Saving the planet with data: deriving insights from the Climate Trace project.#
Our human activities are responsible for most of the greenhouse gases (GHG) released in the atmosphere. These gas stay in the atmosphere for long periods of time and they drive profound changes in the physical systems and the ecosystems around us. Where do they come from? What can we do about it?
You cannot control what you cannot measure. Identifying the source of these emissions is a key step for eventually reducing them. The Climate TRACE project is a consortium of research labs, non-profit organizations and companies that aims at providing a comprehensive, global understanding of all the emissions around the planet.
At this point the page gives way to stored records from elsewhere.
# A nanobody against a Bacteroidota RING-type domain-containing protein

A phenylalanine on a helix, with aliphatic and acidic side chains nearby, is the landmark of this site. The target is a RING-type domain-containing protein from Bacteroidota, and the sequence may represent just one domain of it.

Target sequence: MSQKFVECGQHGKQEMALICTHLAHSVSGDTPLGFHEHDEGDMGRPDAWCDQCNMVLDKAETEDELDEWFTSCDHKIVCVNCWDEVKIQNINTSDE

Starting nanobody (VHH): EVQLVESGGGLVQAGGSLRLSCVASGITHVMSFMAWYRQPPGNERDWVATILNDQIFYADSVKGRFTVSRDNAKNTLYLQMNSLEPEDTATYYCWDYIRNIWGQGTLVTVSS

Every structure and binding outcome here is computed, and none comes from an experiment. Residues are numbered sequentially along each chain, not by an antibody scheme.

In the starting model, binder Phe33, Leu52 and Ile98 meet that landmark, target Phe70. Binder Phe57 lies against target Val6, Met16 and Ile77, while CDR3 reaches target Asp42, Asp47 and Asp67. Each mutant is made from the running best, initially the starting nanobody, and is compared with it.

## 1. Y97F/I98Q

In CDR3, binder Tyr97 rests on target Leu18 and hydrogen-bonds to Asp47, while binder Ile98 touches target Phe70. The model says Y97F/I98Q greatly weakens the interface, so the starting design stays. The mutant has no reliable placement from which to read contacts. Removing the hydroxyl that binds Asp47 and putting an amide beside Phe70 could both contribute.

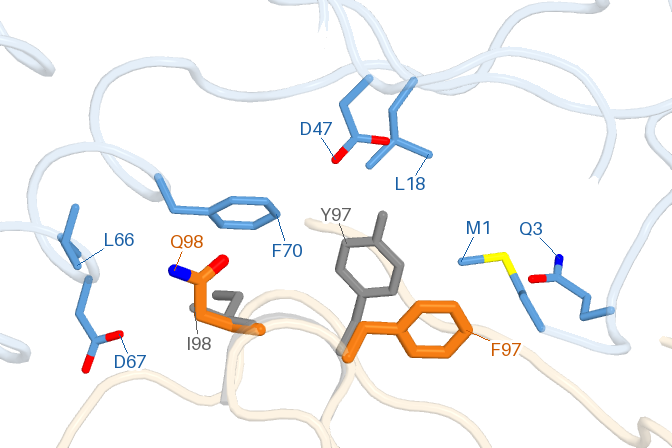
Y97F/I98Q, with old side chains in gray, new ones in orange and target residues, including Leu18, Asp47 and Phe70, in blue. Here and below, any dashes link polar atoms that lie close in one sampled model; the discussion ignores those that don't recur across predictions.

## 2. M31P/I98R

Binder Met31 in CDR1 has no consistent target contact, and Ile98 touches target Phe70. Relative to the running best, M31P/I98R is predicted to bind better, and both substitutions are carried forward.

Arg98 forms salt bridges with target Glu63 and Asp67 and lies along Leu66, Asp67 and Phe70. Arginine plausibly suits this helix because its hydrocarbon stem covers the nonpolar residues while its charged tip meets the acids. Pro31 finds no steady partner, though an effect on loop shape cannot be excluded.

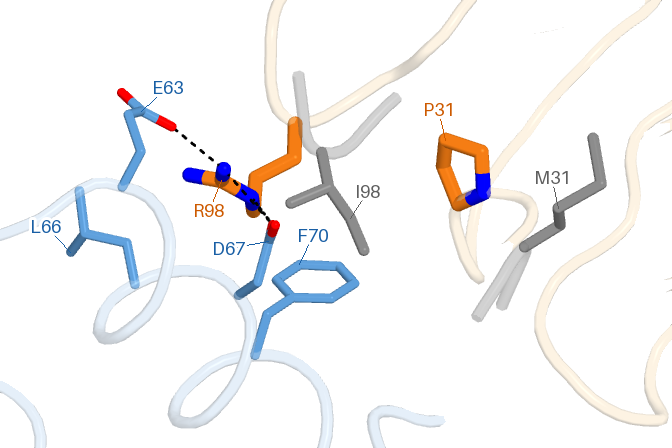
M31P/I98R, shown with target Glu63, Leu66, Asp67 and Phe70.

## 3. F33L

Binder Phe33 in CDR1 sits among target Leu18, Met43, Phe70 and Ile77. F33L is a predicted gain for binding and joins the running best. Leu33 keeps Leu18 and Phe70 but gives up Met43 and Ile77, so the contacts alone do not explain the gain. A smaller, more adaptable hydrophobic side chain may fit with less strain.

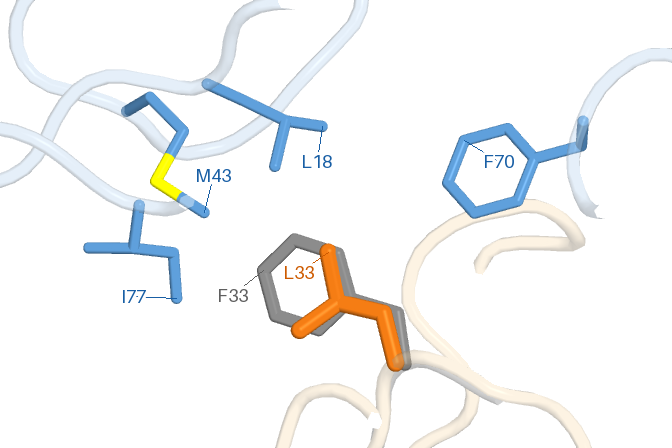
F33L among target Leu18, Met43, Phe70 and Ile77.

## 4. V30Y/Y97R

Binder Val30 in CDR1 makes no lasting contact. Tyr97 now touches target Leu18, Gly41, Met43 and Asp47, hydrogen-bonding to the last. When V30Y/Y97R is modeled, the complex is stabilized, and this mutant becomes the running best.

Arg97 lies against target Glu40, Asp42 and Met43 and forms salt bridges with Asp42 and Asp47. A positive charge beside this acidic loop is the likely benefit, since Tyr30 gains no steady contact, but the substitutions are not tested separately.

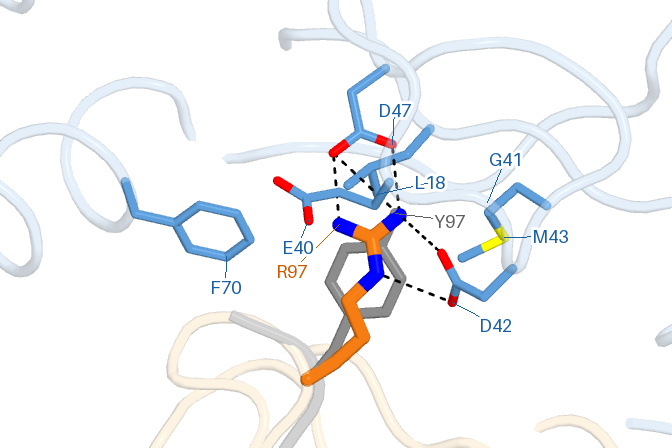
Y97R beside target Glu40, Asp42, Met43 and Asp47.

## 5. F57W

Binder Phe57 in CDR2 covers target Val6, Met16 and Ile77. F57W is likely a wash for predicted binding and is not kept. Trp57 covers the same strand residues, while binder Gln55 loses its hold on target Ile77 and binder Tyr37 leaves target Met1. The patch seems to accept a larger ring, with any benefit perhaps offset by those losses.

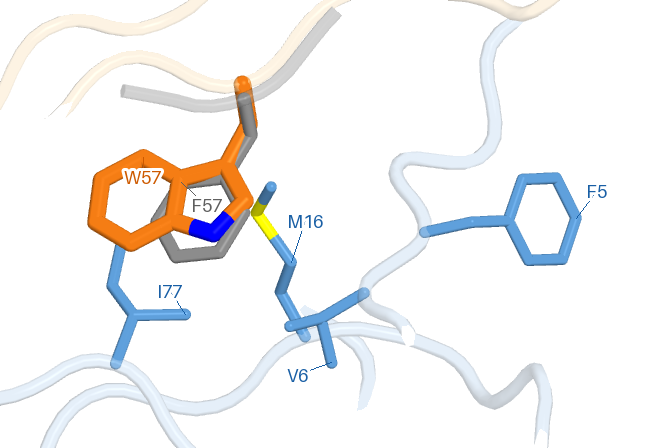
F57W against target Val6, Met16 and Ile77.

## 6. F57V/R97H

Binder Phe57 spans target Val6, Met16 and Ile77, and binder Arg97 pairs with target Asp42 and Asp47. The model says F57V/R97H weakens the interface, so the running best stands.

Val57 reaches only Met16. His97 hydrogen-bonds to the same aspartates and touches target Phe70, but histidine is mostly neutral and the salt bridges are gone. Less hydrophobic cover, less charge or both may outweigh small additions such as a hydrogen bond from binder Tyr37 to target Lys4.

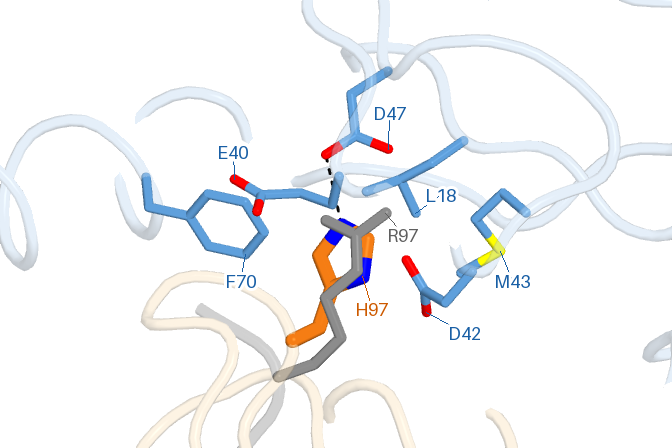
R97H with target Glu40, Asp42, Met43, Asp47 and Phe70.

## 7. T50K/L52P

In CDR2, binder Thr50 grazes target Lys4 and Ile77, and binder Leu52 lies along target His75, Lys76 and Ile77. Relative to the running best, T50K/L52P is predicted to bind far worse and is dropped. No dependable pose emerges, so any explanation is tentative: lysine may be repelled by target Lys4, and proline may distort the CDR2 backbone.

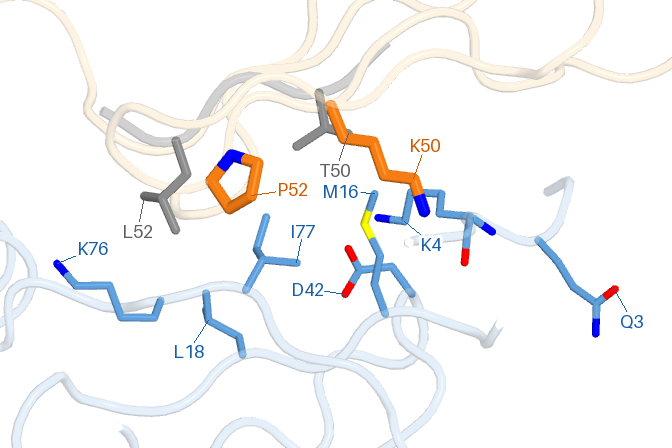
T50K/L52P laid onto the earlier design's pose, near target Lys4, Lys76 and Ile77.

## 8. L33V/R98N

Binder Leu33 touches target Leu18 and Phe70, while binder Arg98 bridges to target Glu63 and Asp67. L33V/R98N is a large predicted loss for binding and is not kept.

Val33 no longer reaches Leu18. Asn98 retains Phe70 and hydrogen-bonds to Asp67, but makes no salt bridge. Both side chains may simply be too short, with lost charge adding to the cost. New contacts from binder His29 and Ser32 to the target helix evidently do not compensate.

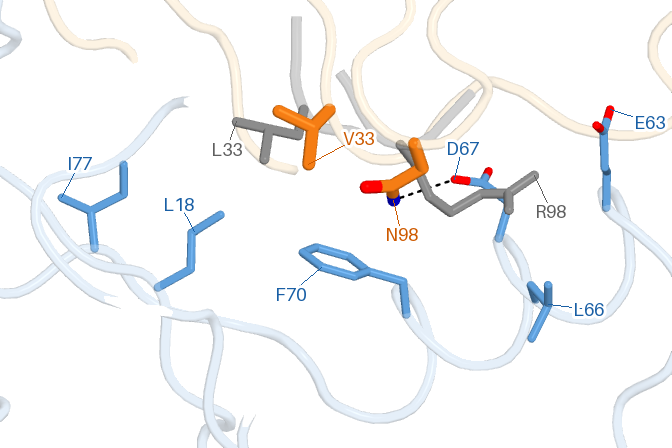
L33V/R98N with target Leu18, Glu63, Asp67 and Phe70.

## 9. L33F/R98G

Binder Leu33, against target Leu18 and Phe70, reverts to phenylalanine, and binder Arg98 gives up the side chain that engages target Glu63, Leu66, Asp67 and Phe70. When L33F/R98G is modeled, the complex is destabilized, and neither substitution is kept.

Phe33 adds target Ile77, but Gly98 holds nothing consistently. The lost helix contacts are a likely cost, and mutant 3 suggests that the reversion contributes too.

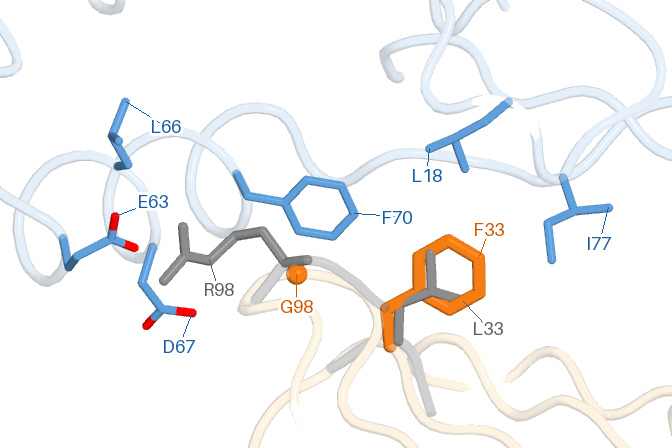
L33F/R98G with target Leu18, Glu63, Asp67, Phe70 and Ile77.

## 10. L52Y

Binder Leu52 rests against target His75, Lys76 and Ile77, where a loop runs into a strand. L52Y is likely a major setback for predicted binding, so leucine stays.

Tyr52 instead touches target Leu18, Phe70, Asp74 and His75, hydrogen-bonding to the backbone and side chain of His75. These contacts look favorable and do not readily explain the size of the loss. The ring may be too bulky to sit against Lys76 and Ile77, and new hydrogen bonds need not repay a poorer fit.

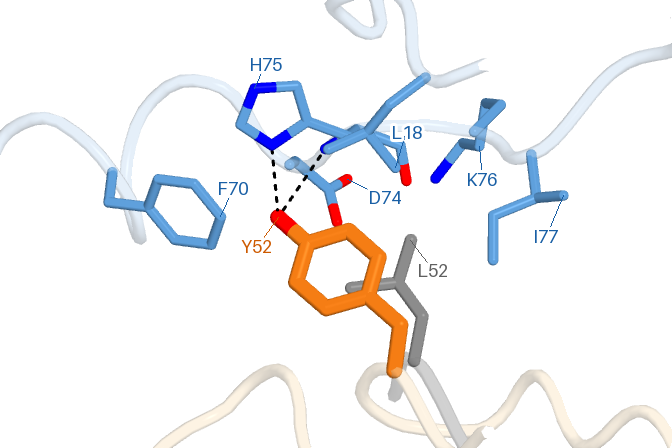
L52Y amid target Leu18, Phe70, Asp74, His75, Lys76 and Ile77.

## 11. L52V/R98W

It makes high level datasets available for anyone to browse and share.
This handbook is a series of tutorials aimed at data scientists and technical people who may be wondering how to explore the dataset offered by Climate TRACE. I hope that this series of notebooks inspires scientists and engineers to understand better the source of emissions around them, and to give them the curiosity to engage and improve this information.
Even if we are going to analyze hundreds of millions of sources of GHG gases on a planetary scale, any reasonably modern laptop should be enough to run these. Along the way, I will use and point out the modern data science techniques that makes this analysis so fast and streamlined.
The technical sections that also explain the how the code is running will be clearly marked with a Technical
label. You can skip them if you are just interested in the results.
After reading this handbook, you should be able to do the following:
access and manipulate the Climate TRACE dataset with Python and Jupyter
derive basic insights about emissions from this dataset: which countries emit the most, the least, which sorts of gas, etc.
understand which sectors and countries present the most uncertainty
compare and combine multiple measurements of the same emission sector into a more precise estimate, using Bayesian techniques
Warning
This handbook is still a draft. Numbers are still being checked with experts.
Warning
This work not affiliated with the Climate TRACE consortium. The Climate TRACE consortium does not sponsor or endorse any content in this handbook. Any analysis, error, conclusion contained in these pages should not be attributed to the Climate TRACE project but to the author.